• **EXERCISE DESCRIPTION**
From the entries below, return every line that includes the word "Amino".

(Entries taken from a collection)

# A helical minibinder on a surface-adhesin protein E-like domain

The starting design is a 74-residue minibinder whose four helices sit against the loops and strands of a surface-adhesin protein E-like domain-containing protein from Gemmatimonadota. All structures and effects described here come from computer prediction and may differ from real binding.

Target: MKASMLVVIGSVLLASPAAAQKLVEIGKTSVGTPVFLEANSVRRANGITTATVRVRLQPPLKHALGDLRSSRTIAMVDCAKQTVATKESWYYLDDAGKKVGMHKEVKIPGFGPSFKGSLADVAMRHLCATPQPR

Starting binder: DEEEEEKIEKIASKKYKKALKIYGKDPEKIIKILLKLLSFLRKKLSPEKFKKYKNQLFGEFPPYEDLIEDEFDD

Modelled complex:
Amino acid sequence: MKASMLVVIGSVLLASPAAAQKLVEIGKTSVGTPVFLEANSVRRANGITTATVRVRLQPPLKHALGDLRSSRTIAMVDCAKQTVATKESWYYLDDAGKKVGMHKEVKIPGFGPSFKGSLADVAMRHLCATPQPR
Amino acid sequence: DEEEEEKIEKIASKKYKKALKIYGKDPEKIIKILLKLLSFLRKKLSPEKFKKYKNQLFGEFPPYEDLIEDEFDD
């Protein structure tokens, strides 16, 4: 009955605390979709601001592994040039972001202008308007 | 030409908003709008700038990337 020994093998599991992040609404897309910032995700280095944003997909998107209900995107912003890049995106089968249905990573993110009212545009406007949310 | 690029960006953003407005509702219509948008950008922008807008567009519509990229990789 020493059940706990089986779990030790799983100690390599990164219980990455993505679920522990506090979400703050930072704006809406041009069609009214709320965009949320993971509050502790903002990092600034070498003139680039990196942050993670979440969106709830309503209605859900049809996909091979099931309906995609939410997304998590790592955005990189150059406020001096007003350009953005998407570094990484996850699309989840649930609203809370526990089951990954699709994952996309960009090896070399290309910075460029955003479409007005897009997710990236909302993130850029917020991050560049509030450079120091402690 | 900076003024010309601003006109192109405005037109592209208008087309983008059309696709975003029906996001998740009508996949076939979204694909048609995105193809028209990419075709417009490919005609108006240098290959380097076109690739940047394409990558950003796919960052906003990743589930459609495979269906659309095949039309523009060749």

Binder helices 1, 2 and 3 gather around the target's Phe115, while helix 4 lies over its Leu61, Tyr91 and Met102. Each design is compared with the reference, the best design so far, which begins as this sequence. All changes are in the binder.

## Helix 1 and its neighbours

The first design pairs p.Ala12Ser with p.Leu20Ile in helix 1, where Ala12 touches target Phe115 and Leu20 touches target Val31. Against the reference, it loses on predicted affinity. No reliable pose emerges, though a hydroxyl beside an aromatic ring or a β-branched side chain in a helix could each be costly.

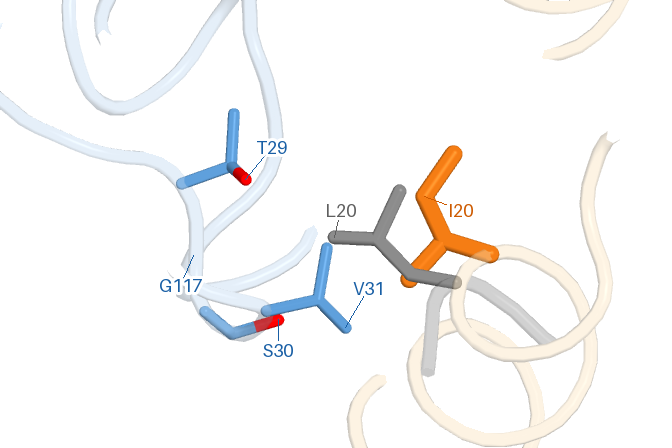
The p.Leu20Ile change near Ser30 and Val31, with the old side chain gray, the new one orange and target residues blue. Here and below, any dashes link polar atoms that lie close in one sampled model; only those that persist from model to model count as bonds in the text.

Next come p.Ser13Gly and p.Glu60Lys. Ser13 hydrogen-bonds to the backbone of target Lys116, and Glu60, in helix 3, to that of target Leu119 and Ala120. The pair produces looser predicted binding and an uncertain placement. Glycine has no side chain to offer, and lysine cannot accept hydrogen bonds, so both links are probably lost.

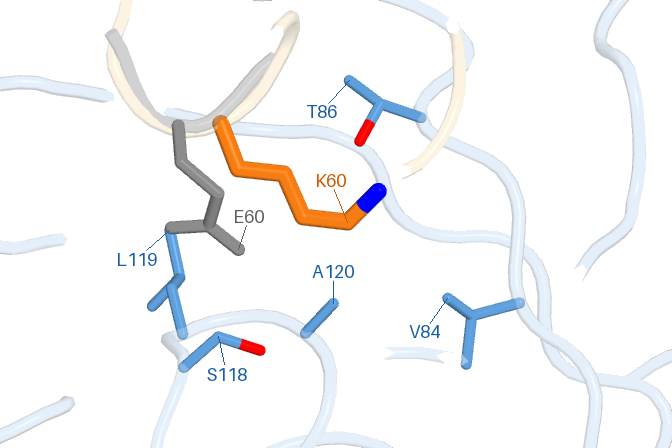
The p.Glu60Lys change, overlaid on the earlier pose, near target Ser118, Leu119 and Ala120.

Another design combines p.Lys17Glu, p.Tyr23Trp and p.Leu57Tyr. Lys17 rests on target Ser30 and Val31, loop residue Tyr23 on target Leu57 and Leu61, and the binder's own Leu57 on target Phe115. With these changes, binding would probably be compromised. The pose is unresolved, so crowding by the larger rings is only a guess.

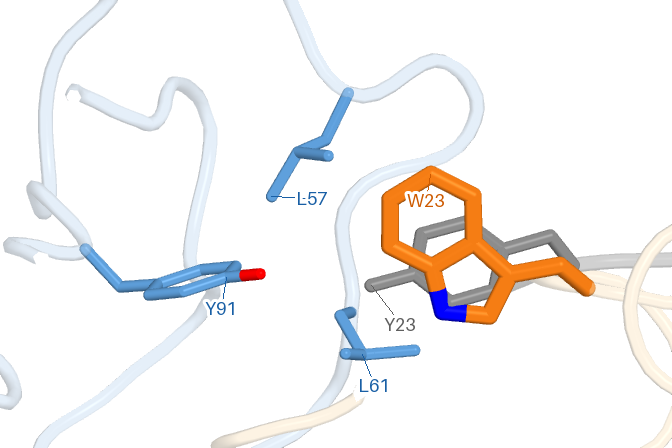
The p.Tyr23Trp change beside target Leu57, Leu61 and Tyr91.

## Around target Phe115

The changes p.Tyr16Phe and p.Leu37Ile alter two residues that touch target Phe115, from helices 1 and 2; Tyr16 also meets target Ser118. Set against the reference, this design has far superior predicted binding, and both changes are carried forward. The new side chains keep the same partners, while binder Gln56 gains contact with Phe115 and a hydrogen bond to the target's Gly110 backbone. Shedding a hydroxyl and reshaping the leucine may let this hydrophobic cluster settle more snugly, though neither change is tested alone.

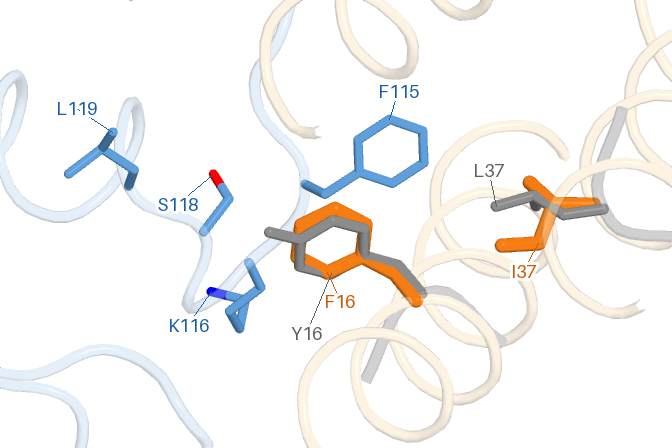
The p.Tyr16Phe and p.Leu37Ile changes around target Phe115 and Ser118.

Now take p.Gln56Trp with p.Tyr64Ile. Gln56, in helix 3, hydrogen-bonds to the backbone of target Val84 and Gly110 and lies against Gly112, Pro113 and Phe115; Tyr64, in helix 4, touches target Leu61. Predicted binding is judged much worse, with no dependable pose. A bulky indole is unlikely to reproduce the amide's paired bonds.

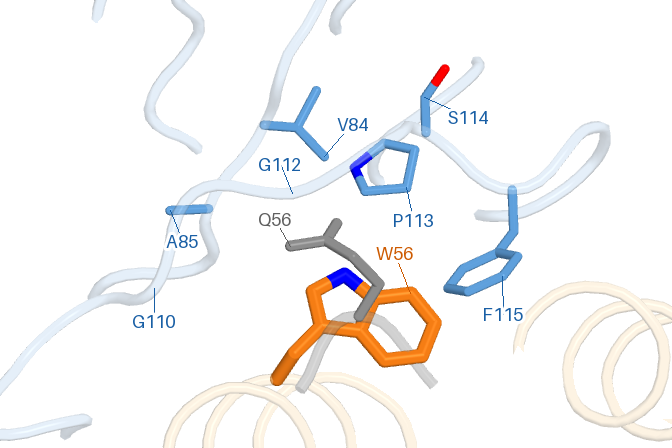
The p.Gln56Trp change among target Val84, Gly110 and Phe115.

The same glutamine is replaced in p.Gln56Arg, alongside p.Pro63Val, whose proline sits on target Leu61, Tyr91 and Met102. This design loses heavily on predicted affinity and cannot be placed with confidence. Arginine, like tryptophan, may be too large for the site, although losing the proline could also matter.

• **WRITTEN RESPONSE**
Amino acid sequence: MKASMLVVIGSVLLASPAAAQKLVEIGKTSVGTPVFLEANSVRRANGITTATVRVRLQPPLKHALGDLRSSRTIAMVDCAKQTVATKESWYYLDDAGKKVGMHKEVKIPGFGPSFKGSLADVAMRHLCATPQPR
Amino acid sequence: DEEEEEKIEKIASKKYKKALKIYGKDPEKIIKILLKLLSFLRKKLSPEKFKKYKNQLFGEFPPYEDLIEDEFDD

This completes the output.